### What needs to be done
Go line by line through the data below, counting each one that has "from", and give the final count only.

### Available data

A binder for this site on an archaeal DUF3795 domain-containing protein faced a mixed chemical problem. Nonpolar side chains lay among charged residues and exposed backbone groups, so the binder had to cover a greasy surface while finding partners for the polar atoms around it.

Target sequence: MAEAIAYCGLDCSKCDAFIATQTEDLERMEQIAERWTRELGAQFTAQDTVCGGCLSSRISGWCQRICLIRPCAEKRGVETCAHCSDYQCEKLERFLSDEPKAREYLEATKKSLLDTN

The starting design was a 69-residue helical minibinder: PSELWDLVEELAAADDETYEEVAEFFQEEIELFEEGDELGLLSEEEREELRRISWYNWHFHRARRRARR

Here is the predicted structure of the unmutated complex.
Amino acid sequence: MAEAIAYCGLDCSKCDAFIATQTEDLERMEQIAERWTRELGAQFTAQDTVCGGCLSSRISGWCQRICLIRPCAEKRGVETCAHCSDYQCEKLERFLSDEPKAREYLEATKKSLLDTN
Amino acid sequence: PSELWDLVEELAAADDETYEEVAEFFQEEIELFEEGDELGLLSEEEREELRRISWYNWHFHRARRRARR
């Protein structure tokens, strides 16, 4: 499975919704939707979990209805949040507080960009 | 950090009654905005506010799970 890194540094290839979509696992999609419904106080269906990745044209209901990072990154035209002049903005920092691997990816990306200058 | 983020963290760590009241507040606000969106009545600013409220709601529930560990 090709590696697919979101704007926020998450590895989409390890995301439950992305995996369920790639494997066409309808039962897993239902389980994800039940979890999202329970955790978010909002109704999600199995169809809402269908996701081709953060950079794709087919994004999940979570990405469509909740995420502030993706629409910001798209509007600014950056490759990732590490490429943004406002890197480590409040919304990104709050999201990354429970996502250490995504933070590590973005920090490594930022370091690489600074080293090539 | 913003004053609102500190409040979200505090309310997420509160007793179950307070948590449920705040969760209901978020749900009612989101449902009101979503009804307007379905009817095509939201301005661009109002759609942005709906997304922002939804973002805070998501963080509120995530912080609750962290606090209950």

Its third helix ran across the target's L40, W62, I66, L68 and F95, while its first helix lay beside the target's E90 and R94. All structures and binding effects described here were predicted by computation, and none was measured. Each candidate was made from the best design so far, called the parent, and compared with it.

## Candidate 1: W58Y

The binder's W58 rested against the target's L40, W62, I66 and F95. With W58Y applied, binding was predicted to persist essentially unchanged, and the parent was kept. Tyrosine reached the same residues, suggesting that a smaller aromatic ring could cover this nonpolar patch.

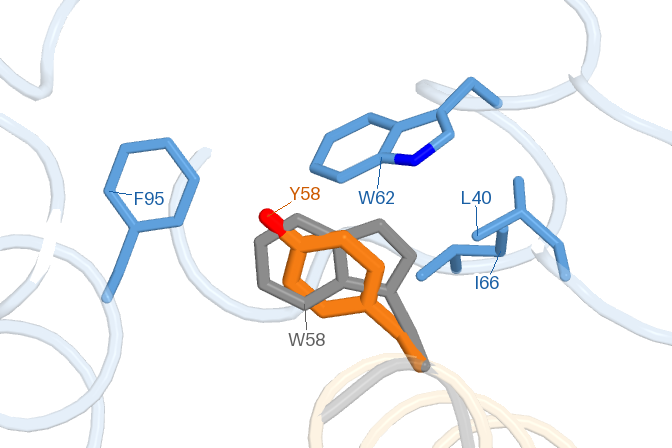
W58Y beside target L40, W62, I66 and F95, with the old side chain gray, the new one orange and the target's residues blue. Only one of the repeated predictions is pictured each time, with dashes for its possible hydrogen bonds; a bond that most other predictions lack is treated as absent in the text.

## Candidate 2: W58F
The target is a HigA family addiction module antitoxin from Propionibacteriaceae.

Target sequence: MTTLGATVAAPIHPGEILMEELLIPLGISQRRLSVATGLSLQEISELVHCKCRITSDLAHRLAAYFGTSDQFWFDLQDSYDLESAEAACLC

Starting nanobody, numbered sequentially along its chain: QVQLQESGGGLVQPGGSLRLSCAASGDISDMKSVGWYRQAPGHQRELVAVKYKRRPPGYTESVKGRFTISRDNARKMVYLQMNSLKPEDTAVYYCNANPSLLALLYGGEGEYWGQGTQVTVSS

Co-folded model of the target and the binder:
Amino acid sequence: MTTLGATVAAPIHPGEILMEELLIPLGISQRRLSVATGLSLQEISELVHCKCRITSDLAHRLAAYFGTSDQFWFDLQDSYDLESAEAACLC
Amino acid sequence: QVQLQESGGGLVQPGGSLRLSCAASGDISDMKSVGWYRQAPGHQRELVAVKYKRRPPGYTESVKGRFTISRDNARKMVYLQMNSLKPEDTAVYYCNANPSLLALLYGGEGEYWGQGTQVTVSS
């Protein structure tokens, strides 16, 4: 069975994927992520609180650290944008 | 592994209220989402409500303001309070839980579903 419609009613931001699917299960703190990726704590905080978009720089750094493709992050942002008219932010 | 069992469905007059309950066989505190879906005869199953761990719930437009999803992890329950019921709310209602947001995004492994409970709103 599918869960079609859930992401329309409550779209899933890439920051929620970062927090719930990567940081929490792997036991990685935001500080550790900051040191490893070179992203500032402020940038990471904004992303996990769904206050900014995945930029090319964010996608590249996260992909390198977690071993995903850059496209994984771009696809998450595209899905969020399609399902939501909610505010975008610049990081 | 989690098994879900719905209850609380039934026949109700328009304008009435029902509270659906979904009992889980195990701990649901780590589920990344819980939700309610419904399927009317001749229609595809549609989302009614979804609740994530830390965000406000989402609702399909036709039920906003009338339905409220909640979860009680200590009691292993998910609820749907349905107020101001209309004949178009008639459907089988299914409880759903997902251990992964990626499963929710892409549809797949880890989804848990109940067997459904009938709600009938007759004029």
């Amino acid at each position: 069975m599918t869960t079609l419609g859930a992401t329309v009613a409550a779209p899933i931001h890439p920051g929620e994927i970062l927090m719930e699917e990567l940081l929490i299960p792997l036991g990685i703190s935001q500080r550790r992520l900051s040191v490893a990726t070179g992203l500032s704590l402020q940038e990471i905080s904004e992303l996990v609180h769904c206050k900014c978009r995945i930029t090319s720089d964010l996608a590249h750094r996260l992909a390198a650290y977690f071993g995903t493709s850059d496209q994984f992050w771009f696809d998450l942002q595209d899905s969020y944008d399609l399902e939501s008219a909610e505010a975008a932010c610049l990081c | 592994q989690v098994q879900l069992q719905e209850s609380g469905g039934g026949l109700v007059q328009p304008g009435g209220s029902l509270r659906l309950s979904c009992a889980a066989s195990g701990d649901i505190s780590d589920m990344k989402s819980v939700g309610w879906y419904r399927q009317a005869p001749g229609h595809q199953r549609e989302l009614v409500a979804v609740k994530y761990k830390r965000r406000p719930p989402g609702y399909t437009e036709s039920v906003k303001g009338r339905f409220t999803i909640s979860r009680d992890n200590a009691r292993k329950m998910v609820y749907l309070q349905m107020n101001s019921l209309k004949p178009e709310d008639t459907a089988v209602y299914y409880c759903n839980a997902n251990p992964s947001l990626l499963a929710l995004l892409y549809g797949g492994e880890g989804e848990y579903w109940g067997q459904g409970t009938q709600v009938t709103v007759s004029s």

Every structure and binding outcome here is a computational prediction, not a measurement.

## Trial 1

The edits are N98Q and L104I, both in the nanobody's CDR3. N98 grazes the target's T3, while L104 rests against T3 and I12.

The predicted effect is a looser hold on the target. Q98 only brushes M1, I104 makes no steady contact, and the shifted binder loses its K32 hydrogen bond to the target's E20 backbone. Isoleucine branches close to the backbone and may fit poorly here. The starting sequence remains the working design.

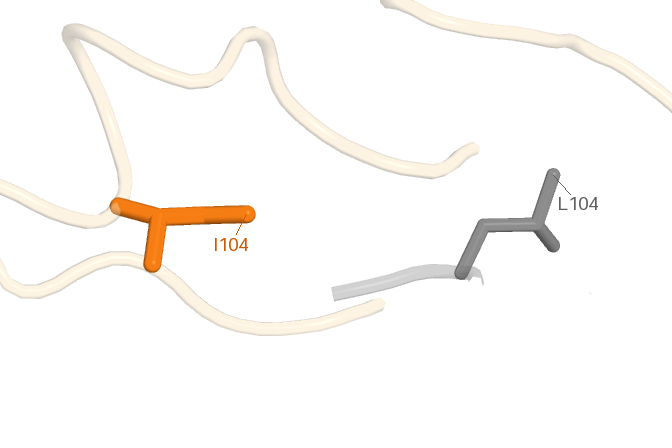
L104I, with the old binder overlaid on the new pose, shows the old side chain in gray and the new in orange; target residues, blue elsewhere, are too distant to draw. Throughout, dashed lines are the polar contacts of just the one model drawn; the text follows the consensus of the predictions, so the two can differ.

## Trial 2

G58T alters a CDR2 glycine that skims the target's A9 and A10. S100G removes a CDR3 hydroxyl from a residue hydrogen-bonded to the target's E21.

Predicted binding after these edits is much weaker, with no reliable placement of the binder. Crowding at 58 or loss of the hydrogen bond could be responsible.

### Completed exercise
3